When her marriage ended, she sought out the Bay Area’s kink and Satanist communities in tandem. “My first Black Mass was at this dungeon I’d been to before for a kink party, so immediately I felt really comfortable,” she recalls. “The truth is, only certain spaces will take us… ‘Us’ meaning Satanists or kinksters.”
Despite the easy but still-sometimes-tenuous access allowed by Hellcat’s San Francisco base, her at-home, sexual-spiritual practice has flourished.
“I have a soundscape of cave ambience, [one of] hellscape screams – just all sorts of fun,” she says of her audio-porn set-up. One narration features Hellcat, an ex-Southern Baptist in real life, as a religious figure face-fucking a neophyte. In another she’s Cerberus, the Hound of Hell, at one point verbally sodomising the listener with a knotted butt plug.

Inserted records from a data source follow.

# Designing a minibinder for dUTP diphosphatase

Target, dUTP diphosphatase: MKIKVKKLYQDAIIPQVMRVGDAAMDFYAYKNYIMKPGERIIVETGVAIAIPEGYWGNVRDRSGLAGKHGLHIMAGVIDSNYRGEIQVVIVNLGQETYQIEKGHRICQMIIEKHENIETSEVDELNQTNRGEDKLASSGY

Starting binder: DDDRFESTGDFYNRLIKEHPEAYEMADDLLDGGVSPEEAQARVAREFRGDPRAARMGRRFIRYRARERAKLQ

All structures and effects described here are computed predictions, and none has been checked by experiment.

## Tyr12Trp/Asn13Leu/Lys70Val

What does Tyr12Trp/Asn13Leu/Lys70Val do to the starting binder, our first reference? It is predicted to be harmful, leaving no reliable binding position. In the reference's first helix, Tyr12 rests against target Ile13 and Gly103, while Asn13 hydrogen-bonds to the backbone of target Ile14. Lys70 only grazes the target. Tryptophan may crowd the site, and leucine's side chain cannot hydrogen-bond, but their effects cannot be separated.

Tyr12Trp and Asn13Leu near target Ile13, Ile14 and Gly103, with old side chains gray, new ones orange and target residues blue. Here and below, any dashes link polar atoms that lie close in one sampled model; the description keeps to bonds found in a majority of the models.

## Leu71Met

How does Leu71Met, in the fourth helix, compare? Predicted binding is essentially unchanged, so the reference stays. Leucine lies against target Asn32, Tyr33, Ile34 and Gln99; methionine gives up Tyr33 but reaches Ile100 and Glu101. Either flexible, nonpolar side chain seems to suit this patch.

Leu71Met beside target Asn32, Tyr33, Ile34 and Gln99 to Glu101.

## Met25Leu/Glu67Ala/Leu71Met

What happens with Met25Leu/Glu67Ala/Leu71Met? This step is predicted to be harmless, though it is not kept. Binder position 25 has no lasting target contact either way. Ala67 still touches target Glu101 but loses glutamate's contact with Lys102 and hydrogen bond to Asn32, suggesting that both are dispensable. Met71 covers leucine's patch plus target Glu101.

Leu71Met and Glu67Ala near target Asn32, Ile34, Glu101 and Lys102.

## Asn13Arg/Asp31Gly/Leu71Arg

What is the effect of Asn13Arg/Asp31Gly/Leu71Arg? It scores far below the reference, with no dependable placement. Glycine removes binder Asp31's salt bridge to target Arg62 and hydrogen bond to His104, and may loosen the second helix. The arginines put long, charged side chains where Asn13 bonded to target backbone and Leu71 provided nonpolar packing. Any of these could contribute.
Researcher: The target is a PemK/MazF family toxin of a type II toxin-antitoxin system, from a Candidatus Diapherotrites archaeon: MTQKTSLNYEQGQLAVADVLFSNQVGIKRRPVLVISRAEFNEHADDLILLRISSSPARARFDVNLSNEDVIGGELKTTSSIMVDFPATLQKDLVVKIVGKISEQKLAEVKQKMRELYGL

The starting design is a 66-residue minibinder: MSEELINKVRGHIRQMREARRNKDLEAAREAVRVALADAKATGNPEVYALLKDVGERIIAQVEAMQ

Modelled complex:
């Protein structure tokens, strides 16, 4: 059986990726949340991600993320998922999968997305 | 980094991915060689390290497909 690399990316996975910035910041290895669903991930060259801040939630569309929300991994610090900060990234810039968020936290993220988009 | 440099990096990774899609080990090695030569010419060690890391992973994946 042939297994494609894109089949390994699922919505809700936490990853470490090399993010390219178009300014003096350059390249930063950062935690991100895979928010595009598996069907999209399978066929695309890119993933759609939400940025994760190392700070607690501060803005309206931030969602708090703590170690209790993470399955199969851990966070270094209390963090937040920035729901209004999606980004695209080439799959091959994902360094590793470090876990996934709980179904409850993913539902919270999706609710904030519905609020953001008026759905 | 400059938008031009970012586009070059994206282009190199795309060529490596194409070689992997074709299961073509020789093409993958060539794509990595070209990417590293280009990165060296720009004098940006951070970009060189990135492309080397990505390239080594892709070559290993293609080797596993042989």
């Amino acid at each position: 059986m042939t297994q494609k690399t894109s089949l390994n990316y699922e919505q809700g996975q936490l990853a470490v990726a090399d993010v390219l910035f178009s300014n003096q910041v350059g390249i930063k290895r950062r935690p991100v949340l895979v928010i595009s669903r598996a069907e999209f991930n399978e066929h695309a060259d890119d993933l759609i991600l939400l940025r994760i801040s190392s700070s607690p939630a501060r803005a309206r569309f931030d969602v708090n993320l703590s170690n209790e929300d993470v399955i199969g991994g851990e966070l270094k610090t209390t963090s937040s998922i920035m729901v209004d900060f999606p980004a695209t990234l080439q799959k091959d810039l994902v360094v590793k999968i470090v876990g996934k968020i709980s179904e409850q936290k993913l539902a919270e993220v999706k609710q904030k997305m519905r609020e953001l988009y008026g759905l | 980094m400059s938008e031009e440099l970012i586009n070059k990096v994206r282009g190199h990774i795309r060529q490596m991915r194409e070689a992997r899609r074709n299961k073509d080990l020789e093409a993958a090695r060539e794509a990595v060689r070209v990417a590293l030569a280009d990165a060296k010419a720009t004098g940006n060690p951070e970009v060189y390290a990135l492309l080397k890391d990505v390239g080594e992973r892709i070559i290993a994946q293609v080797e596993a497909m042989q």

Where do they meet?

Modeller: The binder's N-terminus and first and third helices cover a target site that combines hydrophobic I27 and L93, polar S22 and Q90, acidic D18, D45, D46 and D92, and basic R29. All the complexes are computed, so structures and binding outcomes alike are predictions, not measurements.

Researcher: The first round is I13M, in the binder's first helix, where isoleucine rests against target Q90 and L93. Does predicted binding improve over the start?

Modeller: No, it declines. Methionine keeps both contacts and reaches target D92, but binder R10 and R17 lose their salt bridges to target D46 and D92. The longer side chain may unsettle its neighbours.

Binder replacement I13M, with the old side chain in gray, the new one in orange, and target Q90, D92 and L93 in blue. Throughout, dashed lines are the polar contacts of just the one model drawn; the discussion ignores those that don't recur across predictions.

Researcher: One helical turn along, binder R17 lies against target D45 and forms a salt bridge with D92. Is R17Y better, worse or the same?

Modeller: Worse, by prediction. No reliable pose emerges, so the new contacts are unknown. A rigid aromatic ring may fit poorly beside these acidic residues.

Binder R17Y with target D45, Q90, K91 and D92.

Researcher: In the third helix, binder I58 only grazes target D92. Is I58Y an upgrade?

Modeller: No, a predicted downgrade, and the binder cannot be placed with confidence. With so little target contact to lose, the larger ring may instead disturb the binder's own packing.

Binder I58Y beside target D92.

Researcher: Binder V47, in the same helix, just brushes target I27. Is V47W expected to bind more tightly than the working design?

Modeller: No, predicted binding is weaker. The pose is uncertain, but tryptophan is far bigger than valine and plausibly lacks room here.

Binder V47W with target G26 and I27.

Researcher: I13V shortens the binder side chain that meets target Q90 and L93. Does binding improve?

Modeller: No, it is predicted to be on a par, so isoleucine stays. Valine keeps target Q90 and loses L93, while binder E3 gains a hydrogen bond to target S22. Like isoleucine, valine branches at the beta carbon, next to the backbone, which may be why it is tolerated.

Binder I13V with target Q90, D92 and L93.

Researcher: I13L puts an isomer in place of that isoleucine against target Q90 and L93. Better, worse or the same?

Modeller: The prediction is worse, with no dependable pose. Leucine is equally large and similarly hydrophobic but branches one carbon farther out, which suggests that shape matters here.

Hellcat’s multi-hyphenate, queer-Satanist side-hustle may disturb the 28 per cent of Gen‑X adults and 32 per cent of Baby Boomer adults who believe there is a hell. But as far as Hellcat is concerned, her reality is just as “real” as theirs.
“What I love about Satanism, and kink to an extent, is that they enable you to take the concept of ritual and use it to ground yourself,” she concludes. “To connect yourself to others, to have a palpable line of communication. It’s just such an enveloping feeling… And it feels very real.”
The world of Satanic thirst traps, then, is as fiery and fired-up as Old Nick’s supposed dwelling – and, given the boundless reach of online worship, kink and perversion, possibly as eternal. But let’s not forget: the Devil was always all about temptation. What if all this is the infernal work of the Dark Lord himself, working to corrupt humanity through our basest desires… for red-hot dick pics? Now that would be hellish.